Finalmente, tras un laborioso proceso de investigación a pie de campo, pudo relacionar cada una de las muertes por envenenamiento a cargo del joven. Edward fue interrogado con dureza extrema (de hecho acabó con los dos ojos hinchados como tomates y siete dientes menos en la dentadura), y tras cinco horas de calvario, reconoció que había practicado unos pequeños orificios en cada uno de los envases de la comida enlatada expuesta en los anaqueles principales de la tienda. Utilizó una mezcla de estricnina y excremento reseco de ardilla. Revolvía bien las latas, selladas con un poco de cera para que no se notara su intervención (siempre practicaba la incisión debajo de las etiquetas pegadas con cola para que pasaran desapercibidas a primera vista, dando así la sensación de no estar manipuladas). Sus efectos producían una intoxicación alimentaria perniciosa.
Sin duda la razón de Edward era propiciar nuevos clientes para el negocio de su padre, que estaba en franco declive por la salud de hierro de los habitantes de Foreverlove.

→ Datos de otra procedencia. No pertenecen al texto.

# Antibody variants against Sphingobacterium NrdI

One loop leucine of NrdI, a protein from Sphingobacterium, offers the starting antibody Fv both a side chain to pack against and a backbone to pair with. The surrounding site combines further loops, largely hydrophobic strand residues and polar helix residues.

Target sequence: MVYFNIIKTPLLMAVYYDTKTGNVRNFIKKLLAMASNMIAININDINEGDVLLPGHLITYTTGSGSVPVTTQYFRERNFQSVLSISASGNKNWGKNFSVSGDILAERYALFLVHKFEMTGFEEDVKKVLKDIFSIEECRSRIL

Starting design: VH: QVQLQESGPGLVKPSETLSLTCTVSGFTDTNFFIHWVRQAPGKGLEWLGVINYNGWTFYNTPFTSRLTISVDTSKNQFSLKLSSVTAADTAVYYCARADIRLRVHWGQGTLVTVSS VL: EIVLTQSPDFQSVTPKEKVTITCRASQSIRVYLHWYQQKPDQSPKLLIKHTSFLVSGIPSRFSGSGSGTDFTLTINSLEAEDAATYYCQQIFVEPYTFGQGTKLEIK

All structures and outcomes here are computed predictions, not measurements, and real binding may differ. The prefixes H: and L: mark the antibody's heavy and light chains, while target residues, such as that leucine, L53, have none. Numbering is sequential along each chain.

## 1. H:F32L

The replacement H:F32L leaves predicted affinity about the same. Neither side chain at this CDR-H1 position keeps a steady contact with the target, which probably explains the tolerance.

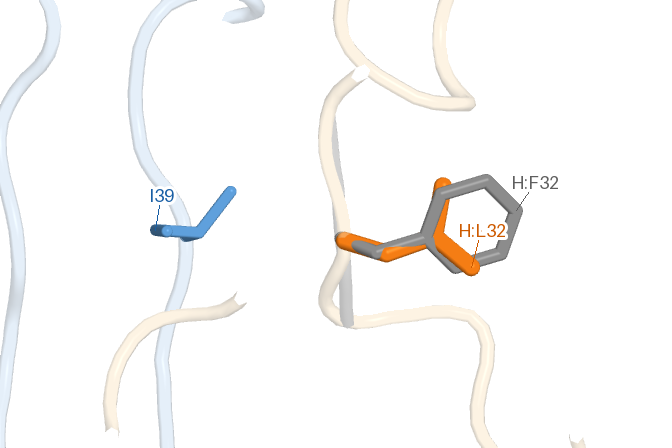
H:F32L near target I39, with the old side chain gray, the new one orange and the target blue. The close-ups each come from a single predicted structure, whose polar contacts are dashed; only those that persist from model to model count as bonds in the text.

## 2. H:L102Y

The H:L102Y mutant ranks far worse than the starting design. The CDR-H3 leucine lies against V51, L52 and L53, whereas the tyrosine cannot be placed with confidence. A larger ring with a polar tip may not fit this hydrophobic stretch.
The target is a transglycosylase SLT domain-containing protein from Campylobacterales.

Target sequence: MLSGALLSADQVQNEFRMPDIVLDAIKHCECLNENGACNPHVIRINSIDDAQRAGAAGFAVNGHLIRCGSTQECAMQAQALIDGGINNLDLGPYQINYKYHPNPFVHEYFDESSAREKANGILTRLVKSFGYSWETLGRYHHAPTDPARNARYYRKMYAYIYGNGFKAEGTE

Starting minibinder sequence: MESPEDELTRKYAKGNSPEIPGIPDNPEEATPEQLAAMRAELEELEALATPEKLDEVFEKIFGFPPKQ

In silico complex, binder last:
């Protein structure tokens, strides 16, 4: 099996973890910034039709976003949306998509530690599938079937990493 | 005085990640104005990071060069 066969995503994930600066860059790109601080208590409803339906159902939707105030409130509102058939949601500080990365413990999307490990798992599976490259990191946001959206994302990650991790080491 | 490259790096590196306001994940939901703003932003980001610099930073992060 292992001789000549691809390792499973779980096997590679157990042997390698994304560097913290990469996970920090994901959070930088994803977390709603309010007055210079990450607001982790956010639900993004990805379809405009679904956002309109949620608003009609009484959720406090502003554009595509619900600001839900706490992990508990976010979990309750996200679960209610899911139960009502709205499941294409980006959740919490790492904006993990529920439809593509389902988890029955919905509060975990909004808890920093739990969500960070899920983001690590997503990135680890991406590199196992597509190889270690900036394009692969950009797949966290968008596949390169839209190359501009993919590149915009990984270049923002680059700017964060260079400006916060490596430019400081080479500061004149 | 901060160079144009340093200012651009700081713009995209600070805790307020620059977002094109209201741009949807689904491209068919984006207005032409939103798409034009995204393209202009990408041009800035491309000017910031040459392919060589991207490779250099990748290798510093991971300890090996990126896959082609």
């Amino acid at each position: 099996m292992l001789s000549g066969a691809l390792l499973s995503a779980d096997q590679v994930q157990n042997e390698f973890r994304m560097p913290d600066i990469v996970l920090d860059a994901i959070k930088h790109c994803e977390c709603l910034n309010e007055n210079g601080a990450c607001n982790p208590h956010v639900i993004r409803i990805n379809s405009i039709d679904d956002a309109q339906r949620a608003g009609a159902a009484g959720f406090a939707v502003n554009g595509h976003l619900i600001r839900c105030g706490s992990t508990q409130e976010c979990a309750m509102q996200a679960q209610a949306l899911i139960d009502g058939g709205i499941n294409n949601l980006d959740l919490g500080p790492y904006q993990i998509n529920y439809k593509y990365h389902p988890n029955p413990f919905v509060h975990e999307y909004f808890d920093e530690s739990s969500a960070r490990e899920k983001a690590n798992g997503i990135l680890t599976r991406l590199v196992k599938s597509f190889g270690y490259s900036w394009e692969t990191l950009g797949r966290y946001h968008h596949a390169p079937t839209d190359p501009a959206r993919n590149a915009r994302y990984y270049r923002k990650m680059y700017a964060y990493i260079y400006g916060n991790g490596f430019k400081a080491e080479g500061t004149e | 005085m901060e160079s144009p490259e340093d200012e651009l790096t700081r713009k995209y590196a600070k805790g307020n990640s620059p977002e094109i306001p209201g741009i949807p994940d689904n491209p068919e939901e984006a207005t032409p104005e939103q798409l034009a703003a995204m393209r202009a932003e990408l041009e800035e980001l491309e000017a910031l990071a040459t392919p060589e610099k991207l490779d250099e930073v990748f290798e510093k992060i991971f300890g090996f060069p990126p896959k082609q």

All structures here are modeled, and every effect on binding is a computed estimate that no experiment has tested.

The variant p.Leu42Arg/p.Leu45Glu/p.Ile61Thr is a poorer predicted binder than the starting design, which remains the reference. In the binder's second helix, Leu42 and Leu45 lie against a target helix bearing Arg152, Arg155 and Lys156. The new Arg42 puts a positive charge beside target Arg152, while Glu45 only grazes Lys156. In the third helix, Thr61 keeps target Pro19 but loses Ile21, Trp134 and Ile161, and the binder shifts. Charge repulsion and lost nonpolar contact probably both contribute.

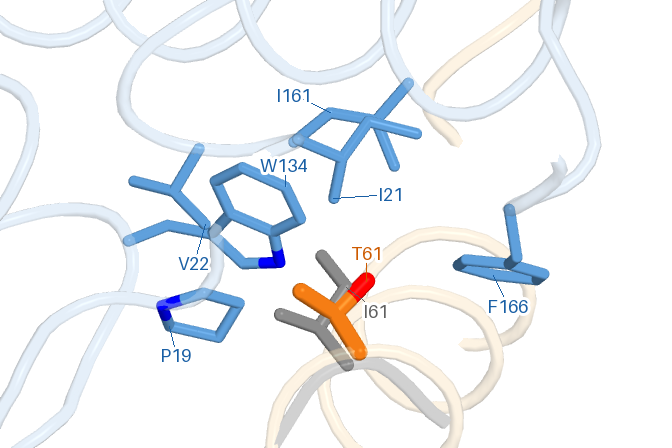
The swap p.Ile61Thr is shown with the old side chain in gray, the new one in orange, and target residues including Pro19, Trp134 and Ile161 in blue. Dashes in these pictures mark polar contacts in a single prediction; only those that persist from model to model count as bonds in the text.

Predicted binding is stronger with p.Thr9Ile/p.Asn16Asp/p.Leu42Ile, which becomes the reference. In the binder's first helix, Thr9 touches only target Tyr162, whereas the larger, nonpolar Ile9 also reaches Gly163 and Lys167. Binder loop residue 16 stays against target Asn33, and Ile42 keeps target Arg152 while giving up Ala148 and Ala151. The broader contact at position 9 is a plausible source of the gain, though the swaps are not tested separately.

De este modo, este chico de tan solo quince años, se convirtió en uno de los primeros asesinos en serie más renombrados de los Estados Unidos, y casi el primero en el ranking de haber fomentado muertes por envenenamiento.
Edward Tellis Junior fue juzgado el 25 de mayo de 1916, encontrado culpable de cincuenta y dos homicidios premeditados, y condenado a la pena capital de morir ahorcado del árbol centenario de la localidad.
A raíz de su muerte, el negocio familiar quebró, perdiéndose el rastro de sus padres, quienes con inteligencia, decidieron emprender vida nueva en otro destino distinto al de Foreverlove.